"TEBRİKLER TRT SPOR…" ÜNLÜ SPOR YAZARINDAN TRT SPOR'A ÖVGÜ DOLU YAZI!

TRT hepsini büyük bir titizlilik ve çağdaş yayıncılık anlayışı içinde ekranlara taşıdı.

TEBRİKLER TRT SPOR…

Güney Afrika’da düzenlenen Dünya Kupası’nda grup maçları ve ikinci tur karşılaşmaları sona erdi. Önümüzde artık çeyrek final, yarı final ve de final maçları kaldı.

Tam tamına 48 grup mücadelesi ve 8 ikinçi tur karşılaşması geride kaldı.
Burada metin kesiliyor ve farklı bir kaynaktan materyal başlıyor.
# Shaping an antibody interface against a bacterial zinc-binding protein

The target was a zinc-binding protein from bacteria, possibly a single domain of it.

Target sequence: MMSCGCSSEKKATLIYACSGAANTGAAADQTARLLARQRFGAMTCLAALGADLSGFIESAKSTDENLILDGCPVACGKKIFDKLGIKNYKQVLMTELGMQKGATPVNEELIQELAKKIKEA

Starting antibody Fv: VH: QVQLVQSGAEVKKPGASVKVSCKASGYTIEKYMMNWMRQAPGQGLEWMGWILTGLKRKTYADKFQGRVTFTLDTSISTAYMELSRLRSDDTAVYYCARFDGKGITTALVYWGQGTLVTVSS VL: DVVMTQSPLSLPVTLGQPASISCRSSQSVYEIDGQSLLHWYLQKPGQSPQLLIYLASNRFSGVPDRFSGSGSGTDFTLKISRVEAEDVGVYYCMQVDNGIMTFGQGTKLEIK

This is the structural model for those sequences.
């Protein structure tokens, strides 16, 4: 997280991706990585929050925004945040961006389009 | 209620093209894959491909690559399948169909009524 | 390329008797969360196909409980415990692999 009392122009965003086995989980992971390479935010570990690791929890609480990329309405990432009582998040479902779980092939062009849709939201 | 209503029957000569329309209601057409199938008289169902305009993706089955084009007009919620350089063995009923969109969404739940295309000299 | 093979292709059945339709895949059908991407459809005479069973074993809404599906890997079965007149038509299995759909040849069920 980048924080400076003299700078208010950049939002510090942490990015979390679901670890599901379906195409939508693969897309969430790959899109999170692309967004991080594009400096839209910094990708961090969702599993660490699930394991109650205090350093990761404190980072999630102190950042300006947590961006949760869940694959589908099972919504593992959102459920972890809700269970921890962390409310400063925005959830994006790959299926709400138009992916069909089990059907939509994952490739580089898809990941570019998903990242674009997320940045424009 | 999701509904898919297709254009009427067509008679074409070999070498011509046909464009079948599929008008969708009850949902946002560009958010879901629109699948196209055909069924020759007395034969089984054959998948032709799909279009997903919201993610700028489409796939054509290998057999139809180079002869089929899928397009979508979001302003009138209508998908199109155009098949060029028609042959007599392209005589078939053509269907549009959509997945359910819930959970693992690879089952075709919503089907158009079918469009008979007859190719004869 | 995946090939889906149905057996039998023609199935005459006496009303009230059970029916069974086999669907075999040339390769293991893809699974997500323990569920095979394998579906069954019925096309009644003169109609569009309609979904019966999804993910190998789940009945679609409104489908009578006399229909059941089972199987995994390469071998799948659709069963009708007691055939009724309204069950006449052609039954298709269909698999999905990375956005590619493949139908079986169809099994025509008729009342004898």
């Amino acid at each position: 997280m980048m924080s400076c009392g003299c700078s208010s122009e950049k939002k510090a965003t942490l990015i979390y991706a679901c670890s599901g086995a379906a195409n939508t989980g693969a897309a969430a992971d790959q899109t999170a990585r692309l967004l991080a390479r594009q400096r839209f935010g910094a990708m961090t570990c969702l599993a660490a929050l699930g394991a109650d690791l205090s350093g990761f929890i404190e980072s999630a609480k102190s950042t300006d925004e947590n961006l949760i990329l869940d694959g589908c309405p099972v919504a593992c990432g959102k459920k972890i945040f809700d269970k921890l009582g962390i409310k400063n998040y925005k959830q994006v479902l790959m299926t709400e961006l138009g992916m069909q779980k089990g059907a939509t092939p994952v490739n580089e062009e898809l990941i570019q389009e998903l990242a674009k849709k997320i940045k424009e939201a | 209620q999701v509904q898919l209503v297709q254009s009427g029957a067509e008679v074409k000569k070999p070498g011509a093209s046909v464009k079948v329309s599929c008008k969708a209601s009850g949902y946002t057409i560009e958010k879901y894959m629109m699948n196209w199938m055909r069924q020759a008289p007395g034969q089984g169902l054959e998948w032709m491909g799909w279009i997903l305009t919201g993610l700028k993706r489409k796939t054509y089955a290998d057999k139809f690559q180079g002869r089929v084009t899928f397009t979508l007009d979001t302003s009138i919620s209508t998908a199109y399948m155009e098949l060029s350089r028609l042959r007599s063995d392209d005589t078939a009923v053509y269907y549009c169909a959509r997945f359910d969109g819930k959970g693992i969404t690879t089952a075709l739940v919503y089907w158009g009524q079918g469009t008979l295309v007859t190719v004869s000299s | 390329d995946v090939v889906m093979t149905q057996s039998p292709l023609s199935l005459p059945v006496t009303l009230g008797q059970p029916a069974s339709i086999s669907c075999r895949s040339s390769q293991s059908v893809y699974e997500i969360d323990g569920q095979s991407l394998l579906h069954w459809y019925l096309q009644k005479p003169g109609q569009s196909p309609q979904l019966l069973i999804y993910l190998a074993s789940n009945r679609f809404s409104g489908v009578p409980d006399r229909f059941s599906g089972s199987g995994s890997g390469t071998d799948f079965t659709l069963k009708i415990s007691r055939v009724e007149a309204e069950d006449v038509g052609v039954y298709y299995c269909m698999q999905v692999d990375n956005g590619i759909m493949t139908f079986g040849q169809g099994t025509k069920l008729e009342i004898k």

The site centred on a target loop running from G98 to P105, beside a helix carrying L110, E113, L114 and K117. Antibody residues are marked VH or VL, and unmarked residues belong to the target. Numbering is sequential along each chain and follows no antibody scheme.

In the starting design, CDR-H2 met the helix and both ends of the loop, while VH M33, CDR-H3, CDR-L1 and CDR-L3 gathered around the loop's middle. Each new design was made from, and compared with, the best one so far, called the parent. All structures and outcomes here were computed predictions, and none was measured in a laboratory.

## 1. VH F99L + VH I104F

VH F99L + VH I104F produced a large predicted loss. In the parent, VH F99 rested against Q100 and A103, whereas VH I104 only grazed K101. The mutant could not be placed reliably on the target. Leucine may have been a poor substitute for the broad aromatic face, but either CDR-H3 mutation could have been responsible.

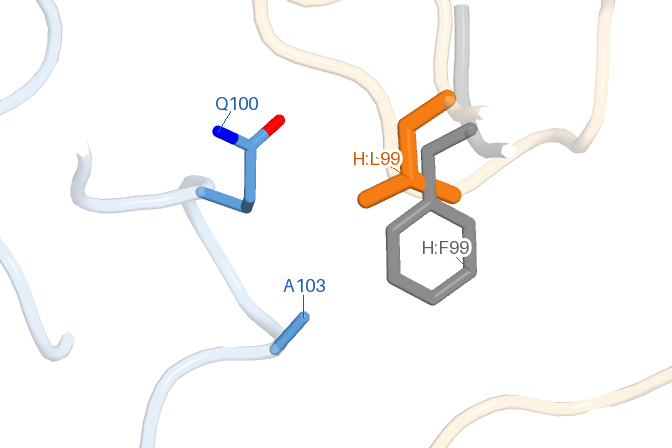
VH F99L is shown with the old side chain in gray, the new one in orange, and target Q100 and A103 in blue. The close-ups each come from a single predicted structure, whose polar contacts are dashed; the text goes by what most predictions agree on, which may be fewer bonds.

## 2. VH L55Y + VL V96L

TRT hepsini büyük bir titizlilik ve çağdaş yayıncılık anlayışı içinde ekranlara taşıdı. İlk kez TRT’den böylesine büyük bir organizasyonun yayınından keyif aldım. Maç önü ve sonu programları ve de özellikle anlatımlar çok başarılı.

Yalçın ÇETİN önderliğindeki Spor Servisi’nin spikerleri anlatım ve yorumlarla Avrupa’nın önde gelen yabancı televizyon kuruluşlarındaki meslektaşlarını kesinlikle aratmadılar.

Doğruya, doğru…Eğri oturalım, doğru konuşalım…

TRT Spor şu ana kadar Güney Afrika’yı kusurusz olarak evlerimize taşıdı. Çığırtkanlık yapmadan, fazla bilgiye boğmadın, ekranlara yansıyan veya en önemlisi yansımayan (Arjantin maçında Heinze’nin kameramanı tartaklaması – Meksikalı futbolcuların maç sonu yan hakeme tepki göstermeleri gibi) tüm detayları düzgün bir dille bizlere aktardılar.

Güney Afrika’daki Dünya Kupası’nda görev alan birçok spikeri daha yeni yeni tanımaya başladık. Ama gördük ki, hepsi seçilmiş ve son derece başarılı. İçlerinden eleştirebileceğim tek bir isim yok.

Her şeyden önemlisi ise Spor Servisi ekibinin tek bir vucüt gibi hareket etmesi. Arkadaşlarının minikte olsa ‘ hatalarını’ sahiplenmeleri ve birbirlerini ekran başındaki izleyiciye karşı haklı gerekçeler sunarak savunmaları.

Açıkçası bu çok hoşuma gitti. Bu bir duruştur ve TRT Spor’un karakterini yansıtır.

Peki ya, beğenmediğim ve eleştirmek istediğim yönler yok mu?

Elbette var…Güney Afrika’daki stüdyonun dekoru. Daha bir hoş ve canlı ‘design’ edilebilirmiş.

Bir de sponsor tarafından sağlanan kıyafetler. ‘LACOSTE’ son derece iyi bir seçim ancak ekrana çıkan arkadaşların model ve de özellikle renkler konusunda biraz daha seçici olmaları gerek. Aslında suç onların da değil. Çünkü onlar modacı değil. Burada ‘LACOSTE’ çalışanlarının devreye girip, kime hangi ton, hangi model yakışır ve ekranda nasıl durur şeklinde yönlendirmelerde bulunmaları gerekirdi.